Source records

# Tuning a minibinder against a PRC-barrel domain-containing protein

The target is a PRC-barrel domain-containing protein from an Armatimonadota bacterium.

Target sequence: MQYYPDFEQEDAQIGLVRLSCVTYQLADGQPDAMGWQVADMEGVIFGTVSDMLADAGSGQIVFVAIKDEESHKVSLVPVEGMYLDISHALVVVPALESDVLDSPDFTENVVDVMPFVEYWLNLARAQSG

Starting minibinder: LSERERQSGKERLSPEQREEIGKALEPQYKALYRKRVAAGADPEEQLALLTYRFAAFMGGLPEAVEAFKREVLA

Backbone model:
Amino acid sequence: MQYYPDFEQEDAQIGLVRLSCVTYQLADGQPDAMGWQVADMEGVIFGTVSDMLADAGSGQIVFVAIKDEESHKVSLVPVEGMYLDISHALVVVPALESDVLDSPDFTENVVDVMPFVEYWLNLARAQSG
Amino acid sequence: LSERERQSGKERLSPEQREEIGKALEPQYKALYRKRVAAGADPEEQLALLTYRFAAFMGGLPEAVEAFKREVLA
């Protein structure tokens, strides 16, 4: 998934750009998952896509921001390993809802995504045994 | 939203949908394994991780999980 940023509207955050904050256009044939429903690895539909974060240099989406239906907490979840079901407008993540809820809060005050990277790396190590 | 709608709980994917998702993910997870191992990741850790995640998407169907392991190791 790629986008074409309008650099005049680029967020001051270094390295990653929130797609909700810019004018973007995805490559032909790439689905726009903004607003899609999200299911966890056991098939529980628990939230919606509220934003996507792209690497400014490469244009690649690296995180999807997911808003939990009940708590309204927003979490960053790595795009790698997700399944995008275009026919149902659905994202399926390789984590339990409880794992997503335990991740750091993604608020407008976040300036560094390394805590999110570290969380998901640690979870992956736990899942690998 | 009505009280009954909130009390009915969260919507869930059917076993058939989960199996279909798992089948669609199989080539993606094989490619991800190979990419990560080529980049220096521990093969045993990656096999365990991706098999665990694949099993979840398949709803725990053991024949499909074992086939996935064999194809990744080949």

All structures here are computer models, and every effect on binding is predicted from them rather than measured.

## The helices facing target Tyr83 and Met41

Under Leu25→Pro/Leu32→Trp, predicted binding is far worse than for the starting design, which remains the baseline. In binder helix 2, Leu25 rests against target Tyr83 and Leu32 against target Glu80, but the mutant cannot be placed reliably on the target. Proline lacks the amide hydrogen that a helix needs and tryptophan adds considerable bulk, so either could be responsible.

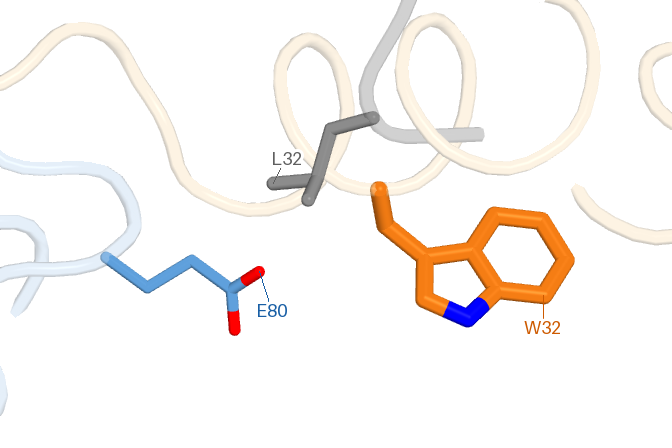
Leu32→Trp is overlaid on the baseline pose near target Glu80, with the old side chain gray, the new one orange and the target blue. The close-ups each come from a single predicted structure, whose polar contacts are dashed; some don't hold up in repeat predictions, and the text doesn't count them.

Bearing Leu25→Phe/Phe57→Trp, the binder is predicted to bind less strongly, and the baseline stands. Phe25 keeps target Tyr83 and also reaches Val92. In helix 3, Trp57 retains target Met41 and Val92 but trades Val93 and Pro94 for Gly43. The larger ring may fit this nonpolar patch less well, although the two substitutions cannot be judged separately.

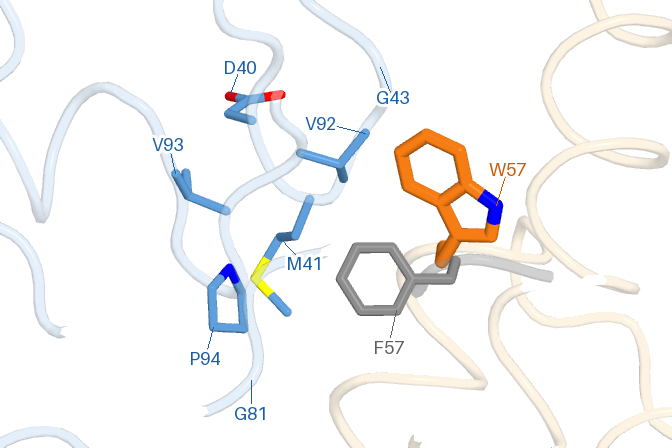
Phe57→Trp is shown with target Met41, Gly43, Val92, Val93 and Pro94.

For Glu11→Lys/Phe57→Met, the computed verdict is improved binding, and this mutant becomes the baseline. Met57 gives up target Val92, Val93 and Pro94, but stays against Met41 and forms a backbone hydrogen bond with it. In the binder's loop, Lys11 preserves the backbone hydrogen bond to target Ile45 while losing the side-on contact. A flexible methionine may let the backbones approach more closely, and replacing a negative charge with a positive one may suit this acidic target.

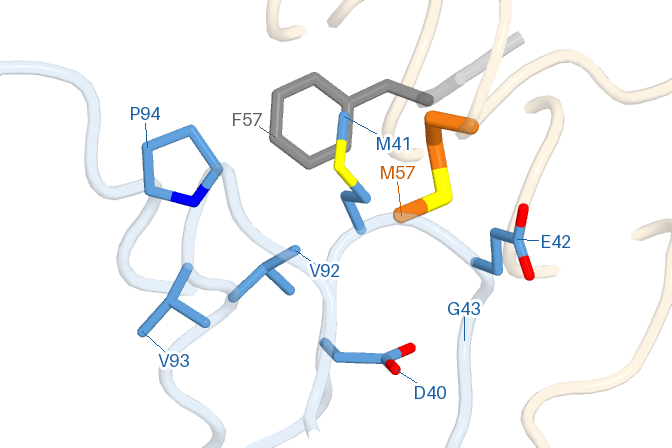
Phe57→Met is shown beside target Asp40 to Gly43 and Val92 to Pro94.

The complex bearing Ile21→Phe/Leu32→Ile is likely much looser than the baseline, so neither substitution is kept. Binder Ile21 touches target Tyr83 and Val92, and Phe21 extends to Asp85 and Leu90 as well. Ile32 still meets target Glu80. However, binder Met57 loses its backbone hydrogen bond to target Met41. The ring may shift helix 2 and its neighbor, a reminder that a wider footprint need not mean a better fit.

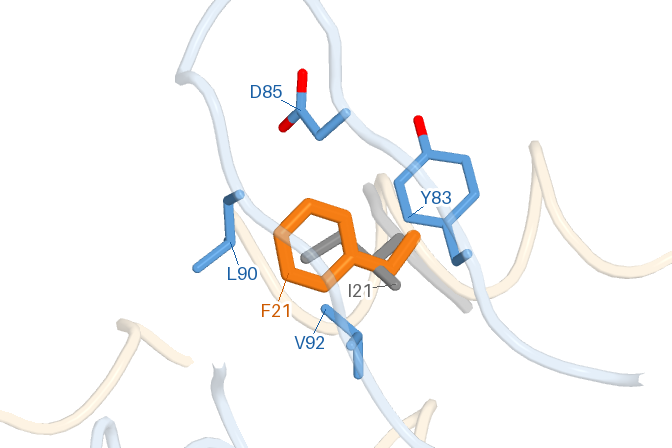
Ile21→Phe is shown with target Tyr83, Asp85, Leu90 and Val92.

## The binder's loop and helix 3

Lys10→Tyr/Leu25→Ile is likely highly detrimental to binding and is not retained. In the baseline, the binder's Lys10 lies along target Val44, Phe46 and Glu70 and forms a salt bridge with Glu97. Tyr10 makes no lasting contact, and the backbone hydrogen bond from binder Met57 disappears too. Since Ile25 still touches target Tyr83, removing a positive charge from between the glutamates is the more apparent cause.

* * *

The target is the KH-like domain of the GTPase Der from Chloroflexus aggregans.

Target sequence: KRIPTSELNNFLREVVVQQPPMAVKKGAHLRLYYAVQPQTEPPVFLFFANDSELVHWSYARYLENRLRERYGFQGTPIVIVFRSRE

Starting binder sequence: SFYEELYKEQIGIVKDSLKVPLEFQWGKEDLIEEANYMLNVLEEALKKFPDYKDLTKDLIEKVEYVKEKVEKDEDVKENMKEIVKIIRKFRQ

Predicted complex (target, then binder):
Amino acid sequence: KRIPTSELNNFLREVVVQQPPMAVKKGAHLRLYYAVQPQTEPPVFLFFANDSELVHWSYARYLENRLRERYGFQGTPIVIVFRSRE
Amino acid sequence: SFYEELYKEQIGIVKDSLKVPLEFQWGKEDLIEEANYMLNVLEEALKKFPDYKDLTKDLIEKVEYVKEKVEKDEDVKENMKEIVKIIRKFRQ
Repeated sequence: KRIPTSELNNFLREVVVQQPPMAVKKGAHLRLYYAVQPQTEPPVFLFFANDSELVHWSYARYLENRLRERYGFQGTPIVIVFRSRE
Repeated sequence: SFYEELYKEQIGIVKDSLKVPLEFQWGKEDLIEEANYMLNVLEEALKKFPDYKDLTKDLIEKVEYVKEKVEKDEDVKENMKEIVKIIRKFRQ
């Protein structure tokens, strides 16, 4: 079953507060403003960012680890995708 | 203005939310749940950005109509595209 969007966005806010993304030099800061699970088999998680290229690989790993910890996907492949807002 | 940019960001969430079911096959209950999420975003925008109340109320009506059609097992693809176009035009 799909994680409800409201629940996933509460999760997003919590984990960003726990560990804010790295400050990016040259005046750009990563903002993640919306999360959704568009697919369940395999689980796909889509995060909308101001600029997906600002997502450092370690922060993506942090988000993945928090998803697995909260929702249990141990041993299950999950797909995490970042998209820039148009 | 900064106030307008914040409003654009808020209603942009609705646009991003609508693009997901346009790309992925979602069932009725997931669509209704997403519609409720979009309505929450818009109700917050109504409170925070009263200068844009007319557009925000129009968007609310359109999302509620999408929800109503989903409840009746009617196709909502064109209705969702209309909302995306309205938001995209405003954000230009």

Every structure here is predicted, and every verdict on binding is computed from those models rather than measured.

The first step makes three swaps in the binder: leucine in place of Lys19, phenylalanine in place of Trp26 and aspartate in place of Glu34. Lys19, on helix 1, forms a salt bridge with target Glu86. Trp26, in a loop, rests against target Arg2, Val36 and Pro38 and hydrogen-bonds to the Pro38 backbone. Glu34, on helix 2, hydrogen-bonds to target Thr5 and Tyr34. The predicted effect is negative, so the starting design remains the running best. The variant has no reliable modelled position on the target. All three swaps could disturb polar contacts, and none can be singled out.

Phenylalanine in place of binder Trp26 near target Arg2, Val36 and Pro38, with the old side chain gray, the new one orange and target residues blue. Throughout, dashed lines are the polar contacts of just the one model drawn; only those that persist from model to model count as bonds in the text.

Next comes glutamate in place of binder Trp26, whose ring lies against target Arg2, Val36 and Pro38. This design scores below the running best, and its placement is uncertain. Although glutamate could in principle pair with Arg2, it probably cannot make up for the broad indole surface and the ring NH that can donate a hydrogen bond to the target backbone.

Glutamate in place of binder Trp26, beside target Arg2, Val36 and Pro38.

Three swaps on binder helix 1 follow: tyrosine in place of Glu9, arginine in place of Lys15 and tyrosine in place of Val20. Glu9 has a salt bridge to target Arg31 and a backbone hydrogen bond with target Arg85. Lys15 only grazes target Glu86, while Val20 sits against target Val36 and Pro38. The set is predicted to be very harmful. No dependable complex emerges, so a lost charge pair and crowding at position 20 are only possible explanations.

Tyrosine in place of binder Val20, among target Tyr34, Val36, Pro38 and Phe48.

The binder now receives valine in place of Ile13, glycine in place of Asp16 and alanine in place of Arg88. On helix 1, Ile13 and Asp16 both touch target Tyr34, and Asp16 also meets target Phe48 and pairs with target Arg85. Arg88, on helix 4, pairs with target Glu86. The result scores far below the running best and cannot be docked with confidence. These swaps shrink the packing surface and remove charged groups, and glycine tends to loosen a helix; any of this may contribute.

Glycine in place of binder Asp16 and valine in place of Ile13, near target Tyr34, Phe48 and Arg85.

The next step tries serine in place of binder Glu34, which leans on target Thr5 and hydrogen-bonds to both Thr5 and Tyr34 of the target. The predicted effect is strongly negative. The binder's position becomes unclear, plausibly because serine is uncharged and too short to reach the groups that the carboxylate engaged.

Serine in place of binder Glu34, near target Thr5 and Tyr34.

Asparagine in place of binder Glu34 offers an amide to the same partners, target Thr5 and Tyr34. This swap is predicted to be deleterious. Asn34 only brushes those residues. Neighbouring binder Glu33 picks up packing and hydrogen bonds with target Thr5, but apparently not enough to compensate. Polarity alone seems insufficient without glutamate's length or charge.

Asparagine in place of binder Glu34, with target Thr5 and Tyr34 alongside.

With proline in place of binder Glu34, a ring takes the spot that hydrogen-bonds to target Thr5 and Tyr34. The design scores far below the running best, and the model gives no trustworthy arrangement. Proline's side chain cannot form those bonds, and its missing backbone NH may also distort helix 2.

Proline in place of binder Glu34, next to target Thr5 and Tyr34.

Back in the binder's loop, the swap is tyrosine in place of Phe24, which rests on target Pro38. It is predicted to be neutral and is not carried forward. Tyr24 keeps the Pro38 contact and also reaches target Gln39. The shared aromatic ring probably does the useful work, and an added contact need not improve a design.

_THE PROBLEM_
Would you please repeat exactly the lines above, starting at the line with "Serine in place of binder Glu34, near" and stopping at the line with "Back in the", both included?

_ANSWER TO THE EXERCISE_
Serine in place of binder Glu34, near target Thr5 and Tyr34.

Asparagine in place of binder Glu34 offers an amide to the same partners, target Thr5 and Tyr34. This swap is predicted to be deleterious. Asn34 only brushes those residues. Neighbouring binder Glu33 picks up packing and hydrogen bonds with target Thr5, but apparently not enough to compensate. Polarity alone seems insufficient without glutamate's length or charge.

Asparagine in place of binder Glu34, with target Thr5 and Tyr34 alongside.

With proline in place of binder Glu34, a ring takes the spot that hydrogen-bonds to target Thr5 and Tyr34. The design scores far below the running best, and the model gives no trustworthy arrangement. Proline's side chain cannot form those bonds, and its missing backbone NH may also distort helix 2.

Proline in place of binder Glu34, next to target Thr5 and Tyr34.

Back in the binder's loop, the swap is tyrosine in place of Phe24, which rests on target Pro38. It is predicted to be neutral and is not carried forward. Tyr24 keeps the Pro38 contact and also reaches target Gln39. The shared aromatic ring probably does the useful work, and an added contact need not improve a design.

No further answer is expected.